Given information Start Marker

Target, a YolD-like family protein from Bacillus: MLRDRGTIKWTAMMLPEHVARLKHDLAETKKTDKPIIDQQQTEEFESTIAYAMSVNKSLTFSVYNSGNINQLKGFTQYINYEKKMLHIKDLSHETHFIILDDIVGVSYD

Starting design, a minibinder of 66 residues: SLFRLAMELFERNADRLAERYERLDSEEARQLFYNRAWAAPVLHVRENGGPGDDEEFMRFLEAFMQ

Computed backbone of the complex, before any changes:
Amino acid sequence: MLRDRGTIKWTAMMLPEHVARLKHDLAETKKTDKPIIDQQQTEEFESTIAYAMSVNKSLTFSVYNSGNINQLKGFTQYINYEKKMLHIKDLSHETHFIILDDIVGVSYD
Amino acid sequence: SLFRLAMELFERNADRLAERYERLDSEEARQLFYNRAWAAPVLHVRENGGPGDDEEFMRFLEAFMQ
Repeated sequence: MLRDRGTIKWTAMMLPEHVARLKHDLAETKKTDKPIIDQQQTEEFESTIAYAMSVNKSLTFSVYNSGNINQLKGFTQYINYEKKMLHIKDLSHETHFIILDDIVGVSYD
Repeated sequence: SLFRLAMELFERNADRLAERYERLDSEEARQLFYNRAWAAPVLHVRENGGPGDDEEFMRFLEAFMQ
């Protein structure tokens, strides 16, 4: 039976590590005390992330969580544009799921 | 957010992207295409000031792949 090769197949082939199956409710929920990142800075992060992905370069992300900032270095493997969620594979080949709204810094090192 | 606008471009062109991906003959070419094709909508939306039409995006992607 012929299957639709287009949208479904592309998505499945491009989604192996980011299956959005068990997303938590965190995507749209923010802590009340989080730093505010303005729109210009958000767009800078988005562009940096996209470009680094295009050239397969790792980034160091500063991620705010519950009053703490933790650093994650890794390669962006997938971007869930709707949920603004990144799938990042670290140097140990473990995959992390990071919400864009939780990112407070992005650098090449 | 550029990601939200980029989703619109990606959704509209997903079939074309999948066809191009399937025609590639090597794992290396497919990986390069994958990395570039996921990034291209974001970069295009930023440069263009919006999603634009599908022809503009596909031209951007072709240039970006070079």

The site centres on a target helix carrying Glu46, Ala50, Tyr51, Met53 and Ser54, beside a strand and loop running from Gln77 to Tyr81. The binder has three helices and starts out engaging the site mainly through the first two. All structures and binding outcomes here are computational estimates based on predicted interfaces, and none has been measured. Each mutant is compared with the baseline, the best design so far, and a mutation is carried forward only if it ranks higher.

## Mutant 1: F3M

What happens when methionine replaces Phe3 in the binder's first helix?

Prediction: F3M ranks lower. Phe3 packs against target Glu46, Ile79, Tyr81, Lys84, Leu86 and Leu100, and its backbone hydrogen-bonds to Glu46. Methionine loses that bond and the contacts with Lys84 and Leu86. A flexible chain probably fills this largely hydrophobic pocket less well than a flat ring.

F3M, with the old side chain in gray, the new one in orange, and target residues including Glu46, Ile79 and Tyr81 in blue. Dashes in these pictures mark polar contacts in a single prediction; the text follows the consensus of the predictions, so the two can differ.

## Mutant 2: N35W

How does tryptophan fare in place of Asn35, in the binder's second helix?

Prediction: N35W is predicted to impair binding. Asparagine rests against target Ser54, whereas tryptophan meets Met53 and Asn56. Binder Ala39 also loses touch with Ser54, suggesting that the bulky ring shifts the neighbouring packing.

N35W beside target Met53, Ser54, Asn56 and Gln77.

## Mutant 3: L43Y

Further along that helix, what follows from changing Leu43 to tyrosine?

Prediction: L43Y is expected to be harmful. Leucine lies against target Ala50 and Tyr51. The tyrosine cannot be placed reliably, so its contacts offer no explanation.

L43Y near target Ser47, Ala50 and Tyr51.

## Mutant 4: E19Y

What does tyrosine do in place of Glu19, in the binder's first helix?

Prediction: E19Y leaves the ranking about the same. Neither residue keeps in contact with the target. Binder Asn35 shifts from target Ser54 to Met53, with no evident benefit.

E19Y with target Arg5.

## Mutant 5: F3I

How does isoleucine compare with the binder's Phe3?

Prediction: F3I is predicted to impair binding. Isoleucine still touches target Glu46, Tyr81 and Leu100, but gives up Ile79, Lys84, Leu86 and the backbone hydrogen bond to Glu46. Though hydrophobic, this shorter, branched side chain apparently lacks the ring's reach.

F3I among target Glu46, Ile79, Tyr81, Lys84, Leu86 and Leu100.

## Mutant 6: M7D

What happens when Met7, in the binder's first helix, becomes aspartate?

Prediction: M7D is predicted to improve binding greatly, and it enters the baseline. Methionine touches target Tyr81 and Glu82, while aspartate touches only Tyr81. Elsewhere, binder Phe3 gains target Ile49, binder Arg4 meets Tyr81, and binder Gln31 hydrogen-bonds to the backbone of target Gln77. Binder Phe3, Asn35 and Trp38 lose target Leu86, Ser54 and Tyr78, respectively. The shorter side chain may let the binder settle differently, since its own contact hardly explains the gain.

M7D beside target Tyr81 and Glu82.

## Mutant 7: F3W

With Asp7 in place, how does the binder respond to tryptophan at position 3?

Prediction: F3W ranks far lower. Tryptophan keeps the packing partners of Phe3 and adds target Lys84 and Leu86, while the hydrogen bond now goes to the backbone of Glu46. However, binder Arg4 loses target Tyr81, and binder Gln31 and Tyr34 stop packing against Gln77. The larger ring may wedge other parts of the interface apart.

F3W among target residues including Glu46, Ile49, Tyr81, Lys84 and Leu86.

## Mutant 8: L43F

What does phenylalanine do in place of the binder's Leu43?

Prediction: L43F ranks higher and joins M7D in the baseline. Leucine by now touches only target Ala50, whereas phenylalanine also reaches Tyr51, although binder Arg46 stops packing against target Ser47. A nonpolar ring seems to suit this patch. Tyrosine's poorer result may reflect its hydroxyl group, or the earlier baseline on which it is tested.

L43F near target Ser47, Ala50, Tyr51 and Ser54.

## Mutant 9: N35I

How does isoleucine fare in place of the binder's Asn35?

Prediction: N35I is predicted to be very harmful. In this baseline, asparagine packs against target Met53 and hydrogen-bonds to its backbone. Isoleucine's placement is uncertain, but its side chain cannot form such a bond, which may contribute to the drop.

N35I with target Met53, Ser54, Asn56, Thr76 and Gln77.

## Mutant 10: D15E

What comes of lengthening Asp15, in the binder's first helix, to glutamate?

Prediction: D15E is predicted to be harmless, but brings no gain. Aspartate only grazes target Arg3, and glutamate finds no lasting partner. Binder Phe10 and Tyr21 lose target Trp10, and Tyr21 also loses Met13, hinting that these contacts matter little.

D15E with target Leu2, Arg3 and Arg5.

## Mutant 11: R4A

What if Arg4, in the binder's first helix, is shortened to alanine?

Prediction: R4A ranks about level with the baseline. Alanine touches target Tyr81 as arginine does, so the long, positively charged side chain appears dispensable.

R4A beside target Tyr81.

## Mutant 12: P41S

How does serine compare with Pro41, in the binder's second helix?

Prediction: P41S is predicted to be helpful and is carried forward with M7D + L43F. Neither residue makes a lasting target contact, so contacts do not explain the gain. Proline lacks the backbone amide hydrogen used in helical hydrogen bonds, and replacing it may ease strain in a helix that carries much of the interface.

Given information End Marker

Work instruction:
Look over the listing above. Pick out and copy every line that includes "among".

Result of the exercise:
F3I among target Glu46, Ile79, Tyr81, Lys84, Leu86 and Leu100.
F3W among target residues including Glu46, Ile49, Tyr81, Lys84 and Leu86.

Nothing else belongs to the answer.